Ваня, Витя, Владимир Владимирович - Михаил Айзенберг
Шрифт:
Интервал:
Закладка:
А вообще-то все нормальные - то есть живые - люди внешне вполне забавны, иногда нелепы. Шмыгают носом, шевелят губами. Волос вихром. (Мысль в духе Честертона.)
- Ты еще прочтешь у Валери про этого интересного господина Тэста, говорил мне Иван. - Конечно, он утверждает, что писать ничего не надо, да и читать, кажется, не надо.
- А что надо?
- А надо все помнить. Причем не только "на сегодня", но и "на завтра". То есть надо помнить вперед: отбирать и запоминать то, что сегодня кажется ненужным, но когда-нибудь потом окажется самым важным. А я, кстати, даже не помню, как мы с тобой познакомились. Где это было, в институте?
- Нет, в институте я тебя в первый раз увидел, издали. А потом, уже в другой день, я стоял в читальном зале, сдавал книги. Подошел Казик, мы пошли вместе. Уже на улице он небрежно и как бы невзначай спросил: не хочу ли я зайти с ним к одному интересному человеку? Слово "интересному" он так растянул, немного иронически, как будто не ручается за это определение. Не берет ответственности. "Художник-абстракционист, - пояснил он. - Тарон - это имя, а не фамилия. Сложный человек, но тебе, думаю, будет полезно с ним столкнуться... сразиться".
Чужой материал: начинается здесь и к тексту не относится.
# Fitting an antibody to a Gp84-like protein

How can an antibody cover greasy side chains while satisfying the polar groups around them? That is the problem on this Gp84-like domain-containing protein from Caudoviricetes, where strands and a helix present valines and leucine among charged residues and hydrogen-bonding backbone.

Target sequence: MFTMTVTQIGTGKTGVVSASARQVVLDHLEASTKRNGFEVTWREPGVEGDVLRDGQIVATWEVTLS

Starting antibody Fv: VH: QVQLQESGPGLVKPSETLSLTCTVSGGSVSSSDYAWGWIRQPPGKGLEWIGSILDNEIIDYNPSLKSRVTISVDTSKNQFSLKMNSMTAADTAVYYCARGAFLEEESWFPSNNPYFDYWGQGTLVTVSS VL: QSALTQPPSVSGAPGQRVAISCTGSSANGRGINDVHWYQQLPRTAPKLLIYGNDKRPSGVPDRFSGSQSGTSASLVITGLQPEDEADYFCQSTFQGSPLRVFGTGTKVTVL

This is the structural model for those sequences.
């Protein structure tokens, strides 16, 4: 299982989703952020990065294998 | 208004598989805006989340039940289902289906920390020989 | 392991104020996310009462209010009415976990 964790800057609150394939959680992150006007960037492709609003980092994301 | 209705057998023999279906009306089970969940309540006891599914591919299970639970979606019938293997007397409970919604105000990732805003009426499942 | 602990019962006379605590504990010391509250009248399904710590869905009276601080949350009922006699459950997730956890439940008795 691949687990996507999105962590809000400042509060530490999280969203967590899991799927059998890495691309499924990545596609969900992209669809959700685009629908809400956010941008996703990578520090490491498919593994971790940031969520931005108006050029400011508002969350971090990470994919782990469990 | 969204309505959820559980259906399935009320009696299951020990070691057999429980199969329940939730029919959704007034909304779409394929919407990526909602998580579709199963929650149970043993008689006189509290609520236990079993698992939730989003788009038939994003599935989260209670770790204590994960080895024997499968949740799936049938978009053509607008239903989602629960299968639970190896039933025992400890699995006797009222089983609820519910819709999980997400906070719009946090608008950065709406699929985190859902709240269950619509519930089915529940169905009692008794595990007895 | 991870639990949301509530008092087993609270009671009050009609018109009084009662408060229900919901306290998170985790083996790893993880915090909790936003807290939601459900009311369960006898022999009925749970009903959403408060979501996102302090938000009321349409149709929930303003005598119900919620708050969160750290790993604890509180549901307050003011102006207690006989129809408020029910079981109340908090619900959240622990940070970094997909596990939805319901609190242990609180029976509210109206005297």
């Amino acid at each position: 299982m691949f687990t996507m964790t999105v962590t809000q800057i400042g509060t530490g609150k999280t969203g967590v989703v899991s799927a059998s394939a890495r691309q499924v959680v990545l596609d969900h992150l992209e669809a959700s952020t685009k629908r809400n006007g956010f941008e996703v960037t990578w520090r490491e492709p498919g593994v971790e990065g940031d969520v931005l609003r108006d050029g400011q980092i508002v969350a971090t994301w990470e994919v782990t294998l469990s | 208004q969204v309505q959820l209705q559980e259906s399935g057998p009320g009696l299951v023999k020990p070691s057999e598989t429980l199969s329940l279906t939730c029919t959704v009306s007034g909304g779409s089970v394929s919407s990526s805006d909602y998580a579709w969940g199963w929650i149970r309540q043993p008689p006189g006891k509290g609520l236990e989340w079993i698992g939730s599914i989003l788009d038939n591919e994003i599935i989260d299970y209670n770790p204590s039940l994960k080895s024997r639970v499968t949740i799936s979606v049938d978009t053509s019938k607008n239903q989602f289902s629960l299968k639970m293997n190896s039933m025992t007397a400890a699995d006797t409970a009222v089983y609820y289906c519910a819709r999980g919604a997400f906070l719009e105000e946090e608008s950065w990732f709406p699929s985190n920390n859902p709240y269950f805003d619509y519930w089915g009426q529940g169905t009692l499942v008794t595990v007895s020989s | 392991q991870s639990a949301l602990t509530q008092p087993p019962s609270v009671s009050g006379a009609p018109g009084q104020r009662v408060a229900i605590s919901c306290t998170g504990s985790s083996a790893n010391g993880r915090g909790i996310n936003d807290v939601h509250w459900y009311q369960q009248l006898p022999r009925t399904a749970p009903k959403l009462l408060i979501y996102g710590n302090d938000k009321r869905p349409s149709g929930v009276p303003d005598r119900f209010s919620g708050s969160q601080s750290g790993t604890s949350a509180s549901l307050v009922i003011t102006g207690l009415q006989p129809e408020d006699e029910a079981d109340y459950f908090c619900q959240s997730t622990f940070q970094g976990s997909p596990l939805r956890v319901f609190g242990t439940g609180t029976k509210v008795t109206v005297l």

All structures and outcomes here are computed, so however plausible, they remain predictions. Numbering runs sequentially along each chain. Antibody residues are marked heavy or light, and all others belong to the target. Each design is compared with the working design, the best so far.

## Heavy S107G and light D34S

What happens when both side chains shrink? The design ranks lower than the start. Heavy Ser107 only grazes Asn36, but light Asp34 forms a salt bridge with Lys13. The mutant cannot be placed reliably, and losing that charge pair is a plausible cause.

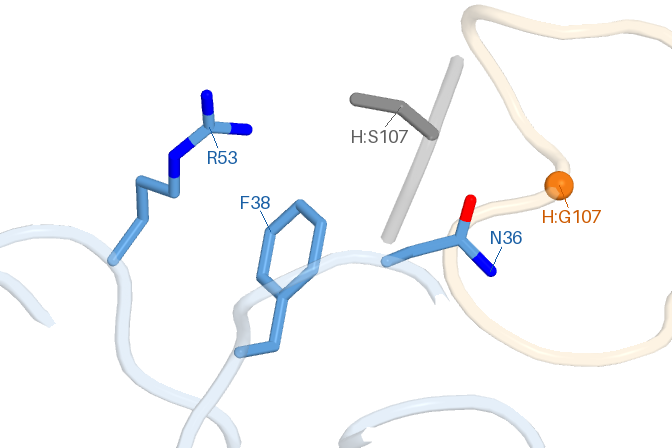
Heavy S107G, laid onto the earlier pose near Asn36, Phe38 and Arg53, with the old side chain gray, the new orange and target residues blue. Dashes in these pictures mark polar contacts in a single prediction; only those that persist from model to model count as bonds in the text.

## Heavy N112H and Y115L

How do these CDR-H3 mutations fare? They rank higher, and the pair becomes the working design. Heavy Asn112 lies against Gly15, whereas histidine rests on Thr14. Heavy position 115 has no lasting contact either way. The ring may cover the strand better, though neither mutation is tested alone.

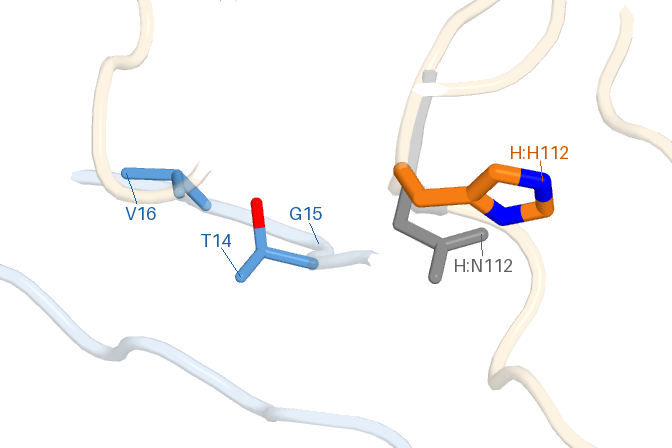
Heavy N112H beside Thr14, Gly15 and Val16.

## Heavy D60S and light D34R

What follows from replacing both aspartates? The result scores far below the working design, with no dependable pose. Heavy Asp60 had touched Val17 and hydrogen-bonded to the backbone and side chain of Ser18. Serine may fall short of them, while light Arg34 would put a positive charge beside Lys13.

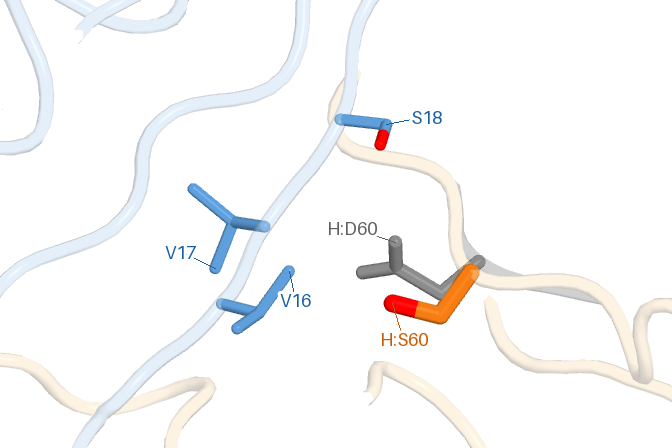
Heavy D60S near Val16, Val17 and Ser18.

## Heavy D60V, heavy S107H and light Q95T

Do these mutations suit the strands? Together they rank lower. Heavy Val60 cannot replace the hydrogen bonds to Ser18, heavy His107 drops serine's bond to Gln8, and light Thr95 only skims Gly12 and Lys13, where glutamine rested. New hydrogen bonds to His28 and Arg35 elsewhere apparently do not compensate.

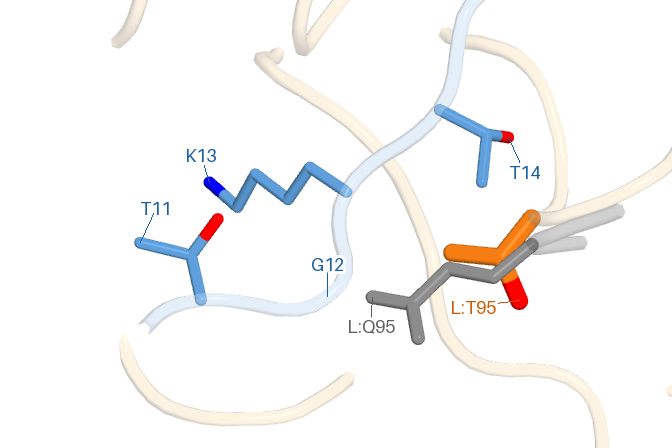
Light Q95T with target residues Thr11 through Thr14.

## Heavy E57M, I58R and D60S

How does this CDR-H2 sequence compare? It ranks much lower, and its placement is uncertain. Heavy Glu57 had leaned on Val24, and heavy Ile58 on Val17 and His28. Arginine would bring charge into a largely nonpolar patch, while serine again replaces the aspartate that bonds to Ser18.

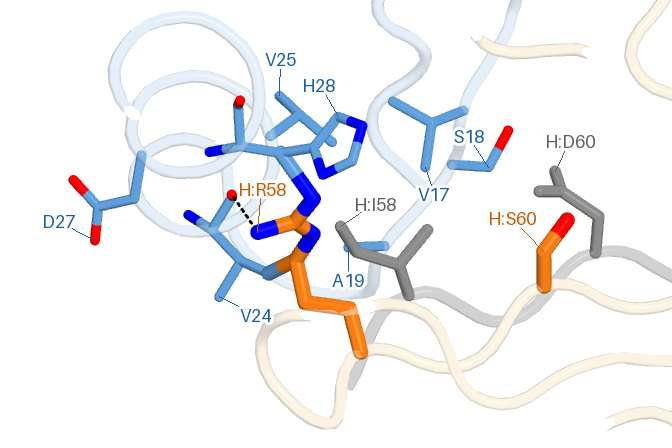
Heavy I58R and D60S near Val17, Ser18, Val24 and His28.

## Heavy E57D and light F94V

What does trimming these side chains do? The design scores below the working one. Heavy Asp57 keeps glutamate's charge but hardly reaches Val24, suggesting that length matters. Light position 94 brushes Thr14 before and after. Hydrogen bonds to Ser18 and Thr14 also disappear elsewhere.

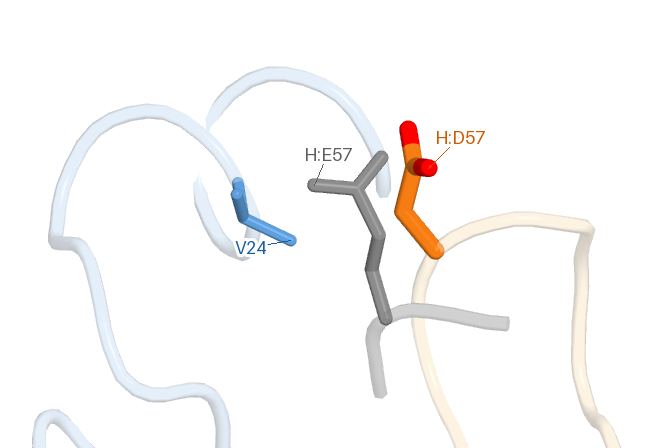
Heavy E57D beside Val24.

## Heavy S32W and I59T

Когда мы поднялись на последний этаж, он просто толкнул дверь, и она открылась. Я удивился: "Так это еще не его квартира?". Казик усмехнулся, довольный: "Богема в отдельных квартирах не живет-с". В его дверь он уже постучал. "Входите!" - ответили очень громко, как будто хозяин стоял прямо за дверью. На самом деле он сидел у окна, в самом конце неправдоподобно узкой, в ширину коридора, комнаты. Большую ее часть занимал дощатый топчан, на нем этот человек и сидел по-турецки, очень прямо. От темной (на фоне окна) фигуры шло грозное напряжение. Не сразу различилось лицо, красивое и мрачное, явно восточное. Я видел, что он смотрит на Казика в упор, нахмурившись. "А-а, зловеще протянул он, и это "а-а" перешло в "э-э". - Это ты, Каз". И тут же, без всякого предупреждения пошел такой ругательский разнос, что бедный Казик (вроде бы уже победно сразившийся с этим сложным человеком) не мог и слова вставить. Все получалось совсем не так, как он предполагал. "Я таких, как ты, не люблю, - художник не выстреливал словами, а метал их, как копья. - Я люблю так: приходит человек и прямо говорит: вот мое голубое, а вот мое красное. Вот Андросов решил у меня учиться живописи. Так я теперь его сюда не пущу, мы будем здесь водку пить, а он будет там, за дверью, потому что он - ученик". Постепенно выяснялся смысл разноса: Казик купил у художника книгу, не то икону, а это неправильно, следовало просто дать деньги, ничего не беря взамен. Но напор, я думаю, был спровоцирован тем, что появился зритель. Зритель, учти, совершенно анонимный, Казик не успел нас познакомить, и все это время он как бы не обращал на меня внимания.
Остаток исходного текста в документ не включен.